Education level was measured at the time of the survey. It was introduced as a categorical variable in the following four groups: none, elementary, junior high, senior high, college, or religious/vocational. ‘Religious’ education included Madrasah Islamic schools.
Whether a woman lived in an urban or rural cluster was based on her IFLS cluster, which was listed as urban or rural in the sampling frame .
Additional covariates that would have been useful but excluded because they were missing data for a significant proportion of women included access to antenatal care, place of birth, and skilled care at birth. Data on maternal body mass index (BMI) and household per capita expenditures were also available in the survey but only measured at the time of the interview. For many births, these would be far removed from the year of birth and were not used to avoid spurious correlations.
This study uses Random Effects (RE) models to estimate the underlying unmeasured subject/mother-specific risk of having either a stillbirth or a neonatal death, given observed group-level risk factors and covariates among women with at least two births in the sample. RE models describe variation in mother-specific responses according to unmeasured characteristics. Using the RE approach allows the mother-birth relationship to have mother-specific effects assuming this relationship varies by mother but is similar for births to the same mother. In RE models, all unmeasured factors are assumed to contribute to heterogeneity regardless of whether they can ever be observed. This variance is allowed to be random and uncorrelated between mothers and observed variables and allows for the estimation of the effect of maternal independent variables that remain constant across births (such as education and urban/rural residence) regardless of the number of observations in each cluster. The combined variance of unobserved heterogeneity is output as rho in the model statistics . It can be interpreted as the variation in the odds of having a stillbirth (or neonatal death in a neonatal model) that was not explained by the observed variables in the model.
Model building and standard error adjustment
The model-building strategy was based on the evaluation of biological and socioeconomic factors from relevant public health literature. Biological factors included age of the mother at birth, parity, female birth (neonatal model only), and any prior history of a stillbirth or neonatal death. Socioeconomic factors included urban or rural residence and education level. Some independent variables' exposure timing can produce causal estimates, while others can only be interpreted as correlates. In particular, the age of the mother at birth, parity, and history of stillbirth or neonatal death could be established as occurring before birth. Therefore, estimates for these variables can be interpreted as predictive of the outcome. Mothers’ education level and urban residence could only be correlated with the outcome as they were measured at the time of interview. However, they could not be evaluated as predictive or causal as it was not possible to determine whether these characteristics were true at the time of birth. Male birth would be associative but not necessarily causal in the absence of other information but established research has shown higher mortality among male newborns .

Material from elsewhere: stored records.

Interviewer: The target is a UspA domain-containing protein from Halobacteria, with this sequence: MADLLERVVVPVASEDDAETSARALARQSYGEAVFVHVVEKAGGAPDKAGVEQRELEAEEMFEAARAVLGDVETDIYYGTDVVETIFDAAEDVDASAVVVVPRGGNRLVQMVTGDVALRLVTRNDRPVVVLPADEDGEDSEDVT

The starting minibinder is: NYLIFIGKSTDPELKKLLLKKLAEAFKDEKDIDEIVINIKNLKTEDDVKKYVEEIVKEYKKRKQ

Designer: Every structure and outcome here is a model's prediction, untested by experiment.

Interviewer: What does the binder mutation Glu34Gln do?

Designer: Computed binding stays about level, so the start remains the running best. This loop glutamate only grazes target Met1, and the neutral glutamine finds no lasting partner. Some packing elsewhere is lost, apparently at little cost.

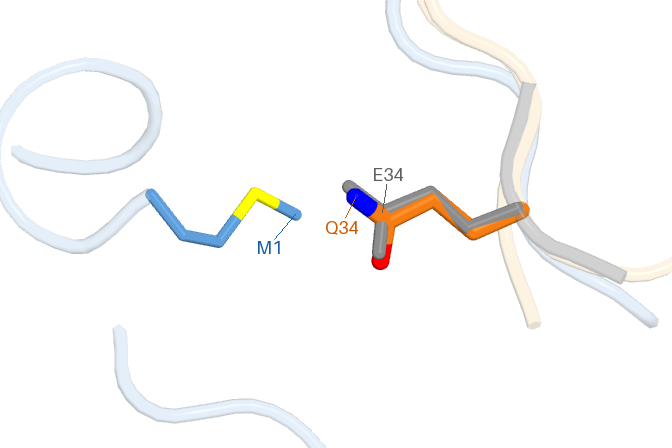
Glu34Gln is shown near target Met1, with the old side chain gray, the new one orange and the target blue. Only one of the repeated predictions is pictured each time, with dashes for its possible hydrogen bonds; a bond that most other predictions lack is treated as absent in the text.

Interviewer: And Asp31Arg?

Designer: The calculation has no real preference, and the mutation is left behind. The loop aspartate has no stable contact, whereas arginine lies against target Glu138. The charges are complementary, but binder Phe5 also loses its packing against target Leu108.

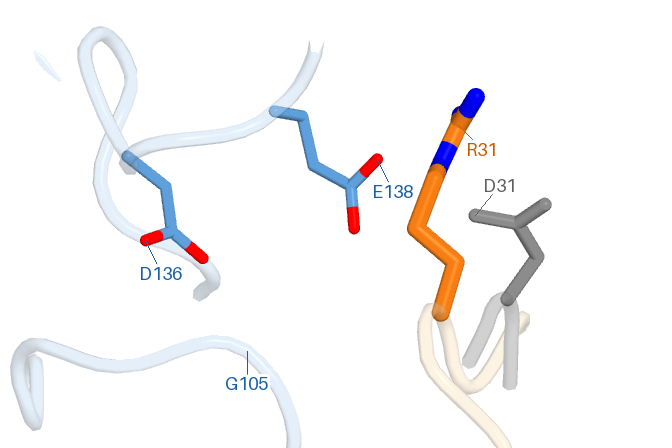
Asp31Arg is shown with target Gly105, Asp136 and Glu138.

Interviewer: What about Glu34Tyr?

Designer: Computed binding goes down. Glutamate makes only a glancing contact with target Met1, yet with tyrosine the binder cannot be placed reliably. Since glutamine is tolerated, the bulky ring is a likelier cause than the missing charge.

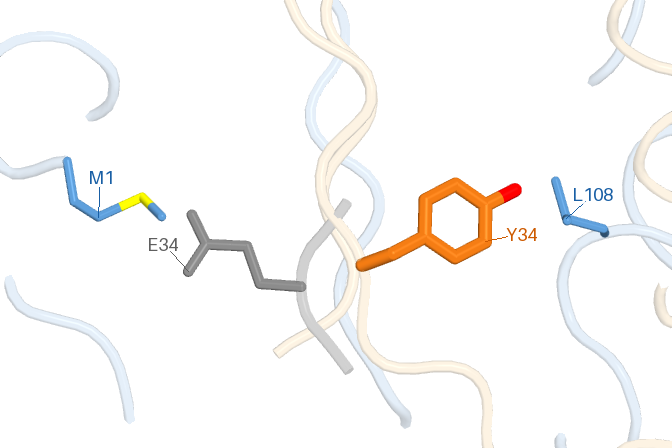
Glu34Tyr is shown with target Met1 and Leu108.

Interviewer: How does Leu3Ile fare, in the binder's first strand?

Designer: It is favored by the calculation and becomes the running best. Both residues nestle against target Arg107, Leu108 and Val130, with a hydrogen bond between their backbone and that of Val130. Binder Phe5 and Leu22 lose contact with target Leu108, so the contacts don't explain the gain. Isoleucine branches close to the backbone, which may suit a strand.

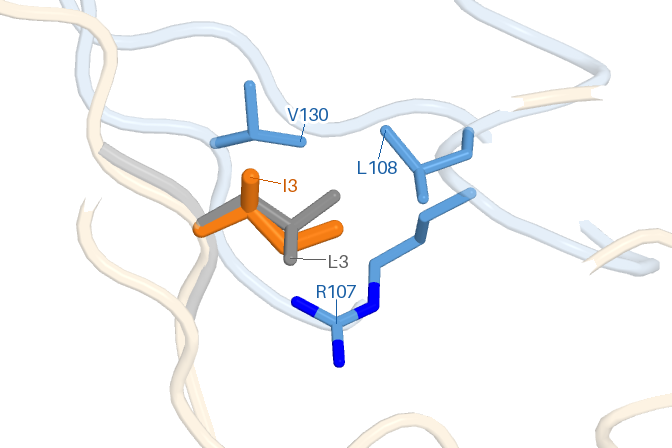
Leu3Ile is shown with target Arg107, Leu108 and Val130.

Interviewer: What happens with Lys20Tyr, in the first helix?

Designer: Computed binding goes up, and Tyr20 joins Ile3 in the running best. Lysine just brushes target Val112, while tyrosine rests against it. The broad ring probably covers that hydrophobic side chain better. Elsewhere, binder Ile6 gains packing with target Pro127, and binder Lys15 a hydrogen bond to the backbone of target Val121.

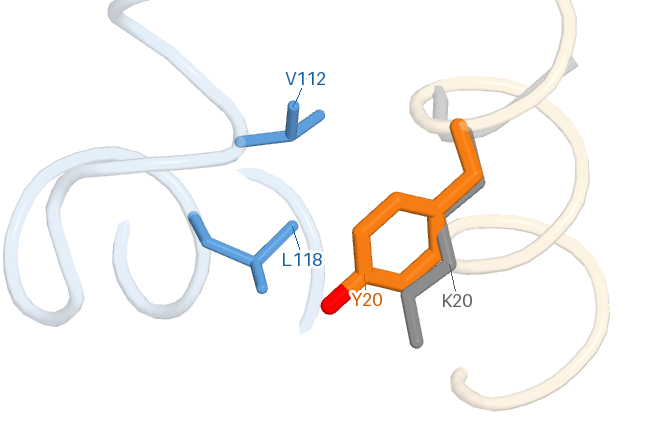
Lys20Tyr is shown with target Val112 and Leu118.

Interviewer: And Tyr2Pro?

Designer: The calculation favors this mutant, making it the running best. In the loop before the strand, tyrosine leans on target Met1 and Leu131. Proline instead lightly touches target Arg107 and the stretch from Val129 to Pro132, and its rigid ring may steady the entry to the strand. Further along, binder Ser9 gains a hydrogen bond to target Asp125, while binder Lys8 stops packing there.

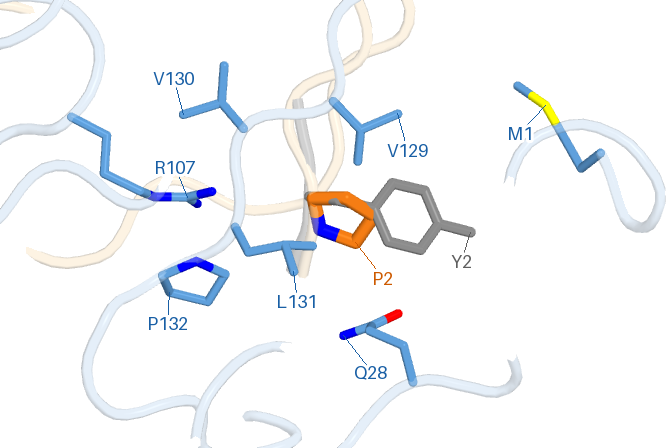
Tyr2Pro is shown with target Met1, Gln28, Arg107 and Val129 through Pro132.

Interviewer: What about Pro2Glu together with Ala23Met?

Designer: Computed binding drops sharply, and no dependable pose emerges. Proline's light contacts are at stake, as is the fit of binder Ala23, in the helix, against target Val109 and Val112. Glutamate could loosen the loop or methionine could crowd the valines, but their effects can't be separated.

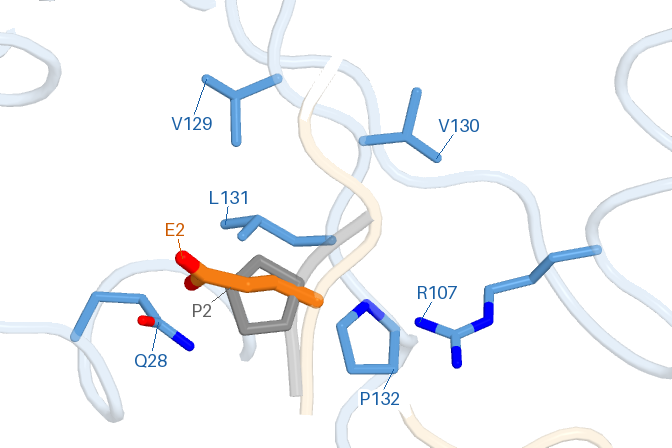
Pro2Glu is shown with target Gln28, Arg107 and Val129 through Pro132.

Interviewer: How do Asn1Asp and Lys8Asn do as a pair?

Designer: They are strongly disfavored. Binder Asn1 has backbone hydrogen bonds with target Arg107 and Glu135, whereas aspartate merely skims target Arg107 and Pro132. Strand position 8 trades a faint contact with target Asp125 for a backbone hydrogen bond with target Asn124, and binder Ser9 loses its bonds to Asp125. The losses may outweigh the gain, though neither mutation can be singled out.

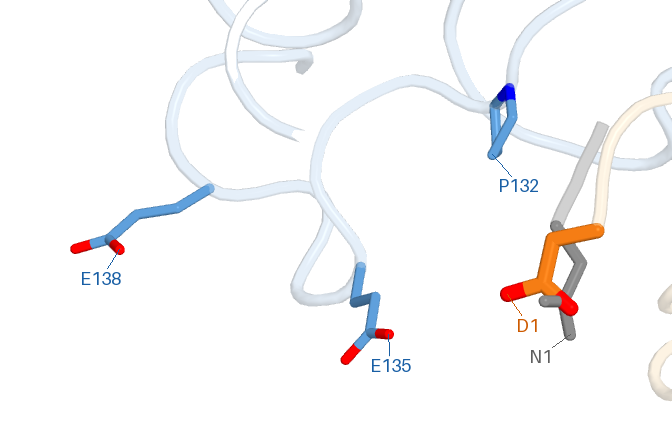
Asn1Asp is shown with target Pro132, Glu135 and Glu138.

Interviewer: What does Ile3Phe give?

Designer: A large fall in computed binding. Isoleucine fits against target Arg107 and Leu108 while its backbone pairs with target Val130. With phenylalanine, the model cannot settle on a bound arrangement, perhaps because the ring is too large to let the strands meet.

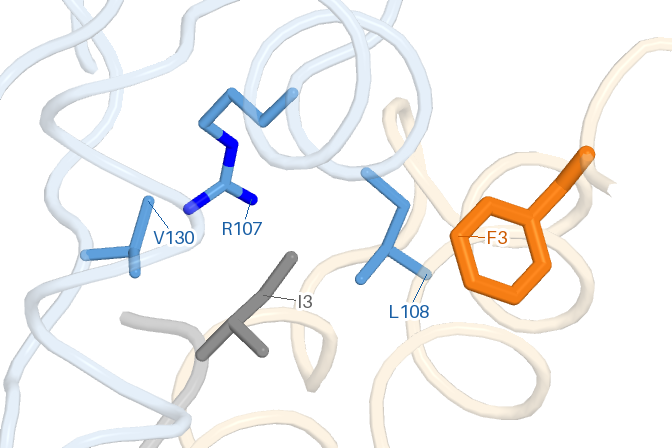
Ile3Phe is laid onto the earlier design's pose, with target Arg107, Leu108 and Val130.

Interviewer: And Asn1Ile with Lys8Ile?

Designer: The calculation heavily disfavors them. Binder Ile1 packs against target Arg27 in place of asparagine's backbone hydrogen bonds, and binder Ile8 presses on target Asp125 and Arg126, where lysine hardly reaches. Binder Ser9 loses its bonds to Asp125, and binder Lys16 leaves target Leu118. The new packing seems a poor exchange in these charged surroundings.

Standard errors were adjusted for robust estimates for maternal clustering. Clustering within communities was not adjusted to avoid adding greater complexity to an already complex dataset and survey design. Shared community-level factors that impact stillbirth and neonatal mortality that may exist would be included in maternal clustering estimates, introducing bias in interpreting maternal effects. Hierarchical clustering affects standard errors but does not influence effect estimates. All analyses were performed in Stata statistical software version 17 . Statistical significance was set at 0.05 and p-values were 2-tailed. Calculations were weighted to account for survey design and attrition over time and to adjust estimates for the Indonesian population in the panel year.